方潔一直被保護得太好,孩子性還在。等老何的時間,非拉著穆天晚去吃步行街街邊的小攤。
這會子也不提養生了,明明吃的極飽,看見好吃的羊肉串,烤魚,辣蝸牛……幾乎都走不動路,非得吃一點才甘心。
穆天晚沒轍,但顧忌她的胃,盡量說服她少吃。
她其實很羨慕方潔,一輩子安穩幸福。到老了,也是夫疼子孝。而她,父母因為車禍去世時她才四歲,偉大的母愛她也感受不多。自出嫁後,倒是方潔的疼愛成了她心里最深的羈絆。她常常想,母愛也就大抵如此了吧。
此時,她看著方潔低頭毫無顧忌的吃辣蝸牛,無奈又可笑。人都說老小孩、老小孩,還真是一點也沒錯。
她仔細的為她取濕巾,掏出來的時候不小心掉了戒指盒。那是她和徐岑東的婚戒,因為工作的時候不方便就取出來放在盒子里,下午又出來得急,就塞在了包里。這會看它沿路滾出好遠,看方潔還在奮戰蝸牛,自己就急匆匆的追著盒子去。

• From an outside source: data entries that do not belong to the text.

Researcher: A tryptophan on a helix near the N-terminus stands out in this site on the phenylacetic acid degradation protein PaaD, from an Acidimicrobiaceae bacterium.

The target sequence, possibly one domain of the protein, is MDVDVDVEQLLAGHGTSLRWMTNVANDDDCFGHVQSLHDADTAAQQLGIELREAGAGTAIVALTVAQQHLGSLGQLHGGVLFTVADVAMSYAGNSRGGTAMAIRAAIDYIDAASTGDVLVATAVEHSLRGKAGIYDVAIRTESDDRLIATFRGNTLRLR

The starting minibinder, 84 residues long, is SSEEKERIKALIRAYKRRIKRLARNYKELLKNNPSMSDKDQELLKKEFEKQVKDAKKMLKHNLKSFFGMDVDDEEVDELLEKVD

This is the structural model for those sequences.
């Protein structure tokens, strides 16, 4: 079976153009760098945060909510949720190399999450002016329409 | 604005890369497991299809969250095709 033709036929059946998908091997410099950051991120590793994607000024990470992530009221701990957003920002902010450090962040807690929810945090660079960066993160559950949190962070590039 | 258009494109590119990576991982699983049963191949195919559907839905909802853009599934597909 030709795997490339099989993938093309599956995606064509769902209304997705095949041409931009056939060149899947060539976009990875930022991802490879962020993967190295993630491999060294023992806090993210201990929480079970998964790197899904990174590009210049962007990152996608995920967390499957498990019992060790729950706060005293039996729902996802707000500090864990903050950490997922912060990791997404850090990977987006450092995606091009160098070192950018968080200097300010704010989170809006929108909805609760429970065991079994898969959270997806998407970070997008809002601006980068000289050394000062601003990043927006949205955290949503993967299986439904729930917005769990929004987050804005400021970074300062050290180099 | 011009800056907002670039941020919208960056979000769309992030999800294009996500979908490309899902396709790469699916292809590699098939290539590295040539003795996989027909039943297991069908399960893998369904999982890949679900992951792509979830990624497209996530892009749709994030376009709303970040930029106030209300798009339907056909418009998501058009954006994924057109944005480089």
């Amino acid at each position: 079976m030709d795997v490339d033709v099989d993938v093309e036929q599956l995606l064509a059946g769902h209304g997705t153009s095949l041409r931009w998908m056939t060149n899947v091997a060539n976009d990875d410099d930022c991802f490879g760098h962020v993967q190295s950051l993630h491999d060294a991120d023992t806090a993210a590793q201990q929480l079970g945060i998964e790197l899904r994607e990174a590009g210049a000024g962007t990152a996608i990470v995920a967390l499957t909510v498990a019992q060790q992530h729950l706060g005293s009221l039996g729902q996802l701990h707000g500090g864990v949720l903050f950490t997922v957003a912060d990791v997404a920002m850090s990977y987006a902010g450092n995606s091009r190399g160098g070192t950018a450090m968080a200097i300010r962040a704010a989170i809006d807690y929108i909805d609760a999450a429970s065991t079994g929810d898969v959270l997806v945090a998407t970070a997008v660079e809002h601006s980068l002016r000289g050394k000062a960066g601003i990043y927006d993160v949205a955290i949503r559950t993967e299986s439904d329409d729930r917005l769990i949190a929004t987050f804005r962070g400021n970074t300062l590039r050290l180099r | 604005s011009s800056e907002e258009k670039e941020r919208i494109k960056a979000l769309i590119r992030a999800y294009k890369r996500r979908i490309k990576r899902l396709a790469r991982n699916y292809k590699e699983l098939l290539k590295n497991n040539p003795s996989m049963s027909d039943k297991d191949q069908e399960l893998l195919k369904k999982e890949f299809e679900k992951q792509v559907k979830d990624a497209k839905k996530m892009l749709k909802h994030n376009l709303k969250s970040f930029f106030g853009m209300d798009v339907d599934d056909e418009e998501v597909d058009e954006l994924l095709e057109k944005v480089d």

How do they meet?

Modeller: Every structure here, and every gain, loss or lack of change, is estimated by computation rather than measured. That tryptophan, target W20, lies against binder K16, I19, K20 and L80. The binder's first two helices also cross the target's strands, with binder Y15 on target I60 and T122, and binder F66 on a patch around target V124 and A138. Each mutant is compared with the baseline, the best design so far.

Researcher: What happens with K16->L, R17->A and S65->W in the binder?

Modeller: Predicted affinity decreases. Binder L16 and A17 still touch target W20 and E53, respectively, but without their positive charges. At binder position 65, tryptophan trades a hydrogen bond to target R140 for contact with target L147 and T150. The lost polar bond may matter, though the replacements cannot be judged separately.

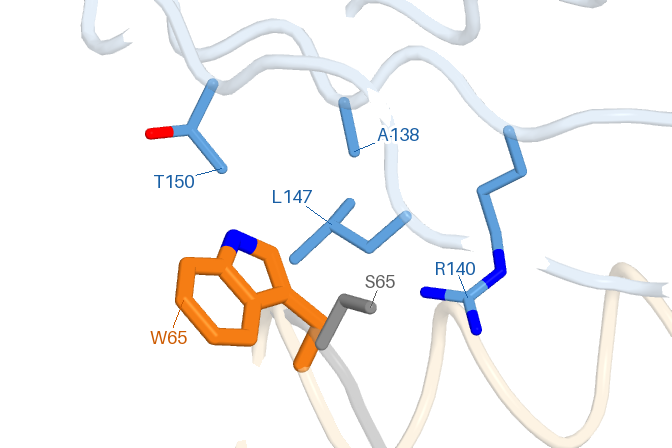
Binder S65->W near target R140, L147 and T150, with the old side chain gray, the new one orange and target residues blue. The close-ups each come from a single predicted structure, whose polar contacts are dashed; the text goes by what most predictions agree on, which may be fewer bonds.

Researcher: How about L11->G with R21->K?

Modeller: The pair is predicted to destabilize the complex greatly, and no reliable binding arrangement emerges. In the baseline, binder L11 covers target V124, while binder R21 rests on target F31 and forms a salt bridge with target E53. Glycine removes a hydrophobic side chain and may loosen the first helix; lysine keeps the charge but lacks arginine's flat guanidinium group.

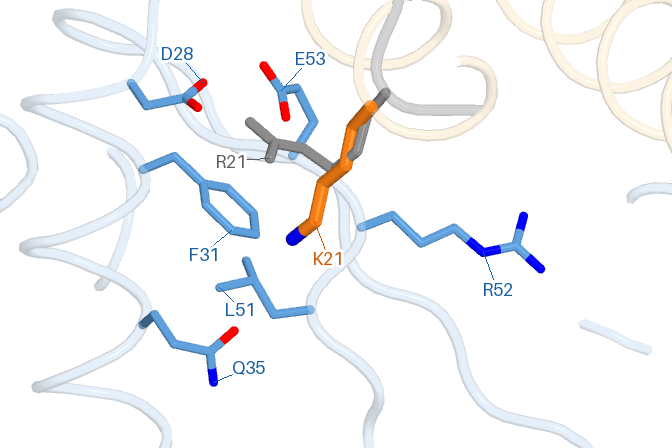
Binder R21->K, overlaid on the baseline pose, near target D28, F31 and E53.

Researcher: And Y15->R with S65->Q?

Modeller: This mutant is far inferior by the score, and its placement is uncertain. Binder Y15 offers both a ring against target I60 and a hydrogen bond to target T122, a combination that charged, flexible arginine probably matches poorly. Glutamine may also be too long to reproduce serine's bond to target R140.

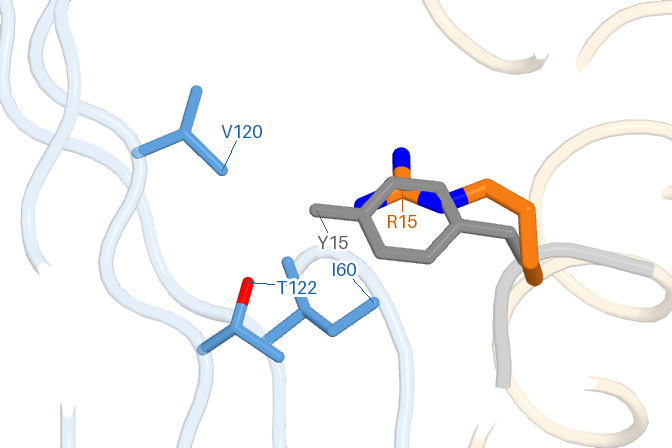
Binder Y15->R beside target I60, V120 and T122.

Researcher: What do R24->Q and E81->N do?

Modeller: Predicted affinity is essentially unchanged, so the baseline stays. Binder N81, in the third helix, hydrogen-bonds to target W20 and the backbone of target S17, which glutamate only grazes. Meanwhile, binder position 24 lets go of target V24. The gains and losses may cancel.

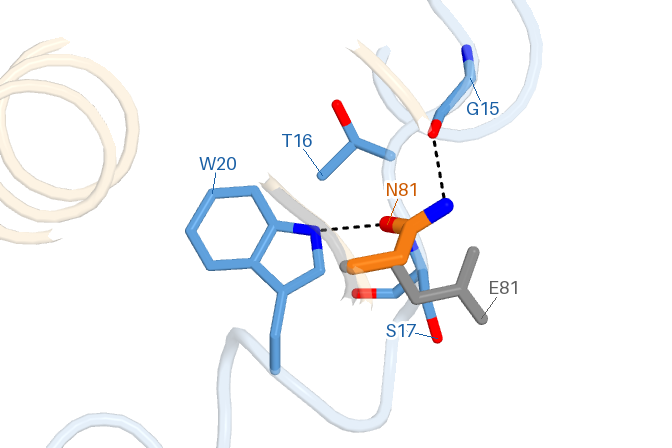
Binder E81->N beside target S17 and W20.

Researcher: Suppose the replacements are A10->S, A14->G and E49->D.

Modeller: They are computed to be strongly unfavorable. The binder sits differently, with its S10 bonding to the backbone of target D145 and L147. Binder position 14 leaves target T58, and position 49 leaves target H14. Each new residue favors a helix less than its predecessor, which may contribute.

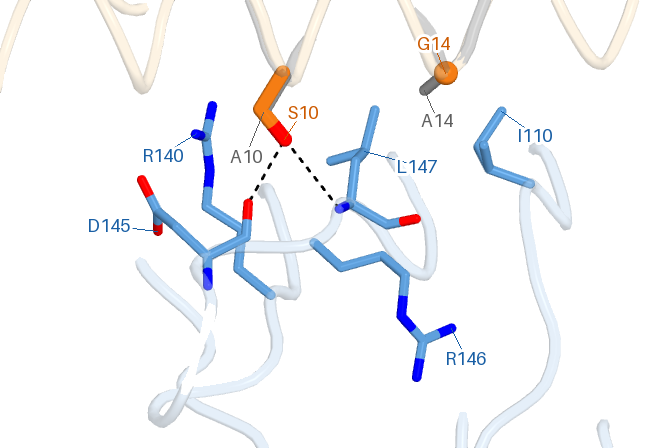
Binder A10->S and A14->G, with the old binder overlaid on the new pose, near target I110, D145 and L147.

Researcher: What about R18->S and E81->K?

還好,並沒跑多遠就撿到。打開一看,戒指完整。舒口氣,露出微笑來,直接把戒指戴在手上。再把盒子裝回包里,這才滿意。
甫一抬頭,定住。
前面那個熟悉的身影,可不就是每次都對她吃路邊攤嗤之以鼻,每次都對進步行街非常不屑——衣服永遠定制,最討厭陪人逛街,而她又喜歡的——明朗型帥哥——徐岑東麼!
而他身邊的那個女人又是誰?
她離得有點遠,若非對徐岑東太過熟悉,否則其實是看不清的。但是他手扶著的女人,看不清相貌,但那樣小心翼翼的感覺,她離得這樣遠都能感覺到。
徐岑東……徐岑東……
嘖……因為握得太過用力,盒子的金屬邊劃開她的手,疼痛傳過來,才讓她回過神。
徐岑東和那個女人的身影已經看不見,手上的疼痛還在,方潔已經吃完,正優雅的走過來。
「天晚,怎麼了?」看著穆天晚流血的手,方潔心疼地掏出紙巾為她做了簡單的包扎。
穆天晚的個頭比方潔較高些,視線微偏,就能看見方潔的整個側臉。保養得很好,皮膚白淨幾乎看不出年齡,只有眼角的細小紋路才有所暴露。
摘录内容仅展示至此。